Mais attention, Öcalan a été condamné à mort. Après le passage en cour de cassation, c'est la commission juridique du parlement d'Ankara qui se prononcera, peut-être fin août. La cour européenne des droits de l'Homme à Strasbourg sera saisie d'un recours des défenseurs d'Öcalan. Ce tribunal aura besoin d'au moins un an pour statuer.

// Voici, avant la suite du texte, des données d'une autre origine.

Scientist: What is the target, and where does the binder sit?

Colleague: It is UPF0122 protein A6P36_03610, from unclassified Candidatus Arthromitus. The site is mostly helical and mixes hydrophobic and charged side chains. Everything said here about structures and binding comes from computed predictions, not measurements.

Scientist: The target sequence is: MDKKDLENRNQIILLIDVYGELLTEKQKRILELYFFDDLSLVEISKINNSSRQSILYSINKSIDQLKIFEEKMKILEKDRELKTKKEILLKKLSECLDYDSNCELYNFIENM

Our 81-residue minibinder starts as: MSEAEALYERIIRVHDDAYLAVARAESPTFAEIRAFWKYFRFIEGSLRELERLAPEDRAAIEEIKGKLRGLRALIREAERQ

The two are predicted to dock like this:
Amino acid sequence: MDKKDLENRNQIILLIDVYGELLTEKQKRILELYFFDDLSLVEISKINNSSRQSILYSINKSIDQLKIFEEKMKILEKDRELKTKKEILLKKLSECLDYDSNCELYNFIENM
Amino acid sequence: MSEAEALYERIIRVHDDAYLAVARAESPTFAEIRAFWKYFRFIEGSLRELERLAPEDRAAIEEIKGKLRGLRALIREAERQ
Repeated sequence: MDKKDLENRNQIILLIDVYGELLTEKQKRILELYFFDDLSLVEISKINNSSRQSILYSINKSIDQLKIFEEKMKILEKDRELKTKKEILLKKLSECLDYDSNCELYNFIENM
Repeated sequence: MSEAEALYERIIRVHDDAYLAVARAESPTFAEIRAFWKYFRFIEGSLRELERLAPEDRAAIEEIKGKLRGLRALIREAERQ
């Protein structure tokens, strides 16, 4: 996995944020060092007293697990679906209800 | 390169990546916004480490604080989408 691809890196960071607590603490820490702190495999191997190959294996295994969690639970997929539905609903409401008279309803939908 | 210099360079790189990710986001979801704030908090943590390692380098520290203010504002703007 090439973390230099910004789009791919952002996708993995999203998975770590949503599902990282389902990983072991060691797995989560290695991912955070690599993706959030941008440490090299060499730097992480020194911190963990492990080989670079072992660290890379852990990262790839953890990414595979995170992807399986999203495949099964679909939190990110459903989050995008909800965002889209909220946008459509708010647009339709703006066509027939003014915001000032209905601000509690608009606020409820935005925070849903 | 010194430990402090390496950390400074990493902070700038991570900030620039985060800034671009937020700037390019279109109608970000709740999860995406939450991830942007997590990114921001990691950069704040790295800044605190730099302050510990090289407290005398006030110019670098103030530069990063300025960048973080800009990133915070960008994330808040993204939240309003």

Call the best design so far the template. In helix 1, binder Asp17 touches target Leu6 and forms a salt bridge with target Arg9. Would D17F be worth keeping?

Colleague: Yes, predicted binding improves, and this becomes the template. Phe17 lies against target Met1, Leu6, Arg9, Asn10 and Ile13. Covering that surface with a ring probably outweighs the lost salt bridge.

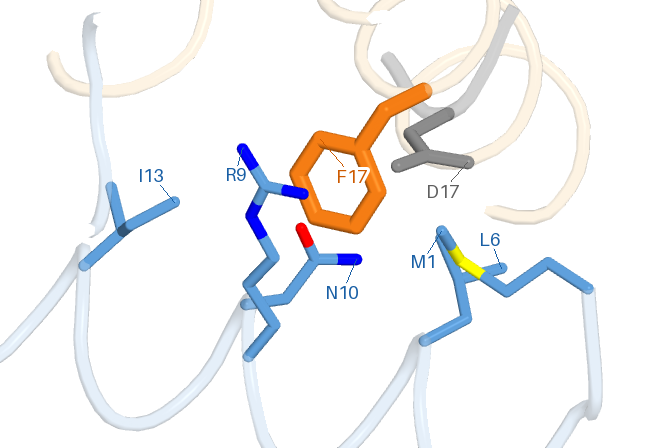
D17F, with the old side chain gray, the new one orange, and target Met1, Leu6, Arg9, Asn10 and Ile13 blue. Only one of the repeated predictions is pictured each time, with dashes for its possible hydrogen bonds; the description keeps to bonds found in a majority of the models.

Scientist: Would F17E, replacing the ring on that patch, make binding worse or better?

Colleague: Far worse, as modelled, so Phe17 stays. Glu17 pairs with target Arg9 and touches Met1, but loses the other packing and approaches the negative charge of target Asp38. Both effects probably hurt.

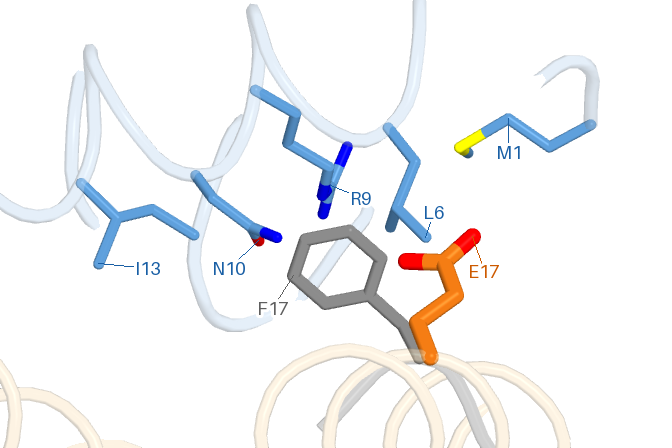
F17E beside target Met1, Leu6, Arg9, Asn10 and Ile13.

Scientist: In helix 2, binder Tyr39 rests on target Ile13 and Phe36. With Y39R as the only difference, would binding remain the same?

La voie est donc libre pour le maintien, même quelque peu réduit, de l'armée à Genève au-delà de l'an 2000. C'est une honte pour Genève et ses habitant-e-s, c'est un affront au peuple kurde. La poursuite de cette démonstration de force fait le jeu de la Turquie, qui exploite bien dans les médias les mesures suisses opposée aux "terrorisme" kurde! Ceci dit, si certains gardes du Palais des Nations sont reconnaissants des mesures prises par la Confédération, d'autres estiment ce dispositif disproportionné et concluent: «nous avons travaillé dans des endroits bien plus dangereux que Genève. Les barbelés et les soldats vont à contresens des efforts entrepris par notre institution pour promouvoir la paix des Nations.»

En guise de conclusion, signalons que la Suisse, en dépit de ses protestations officielles suite à la condamnation d'Öcalan, continue de livrer des armes à la Turquie! Business as usual, et repassez pour des excuses dans cinquante ans.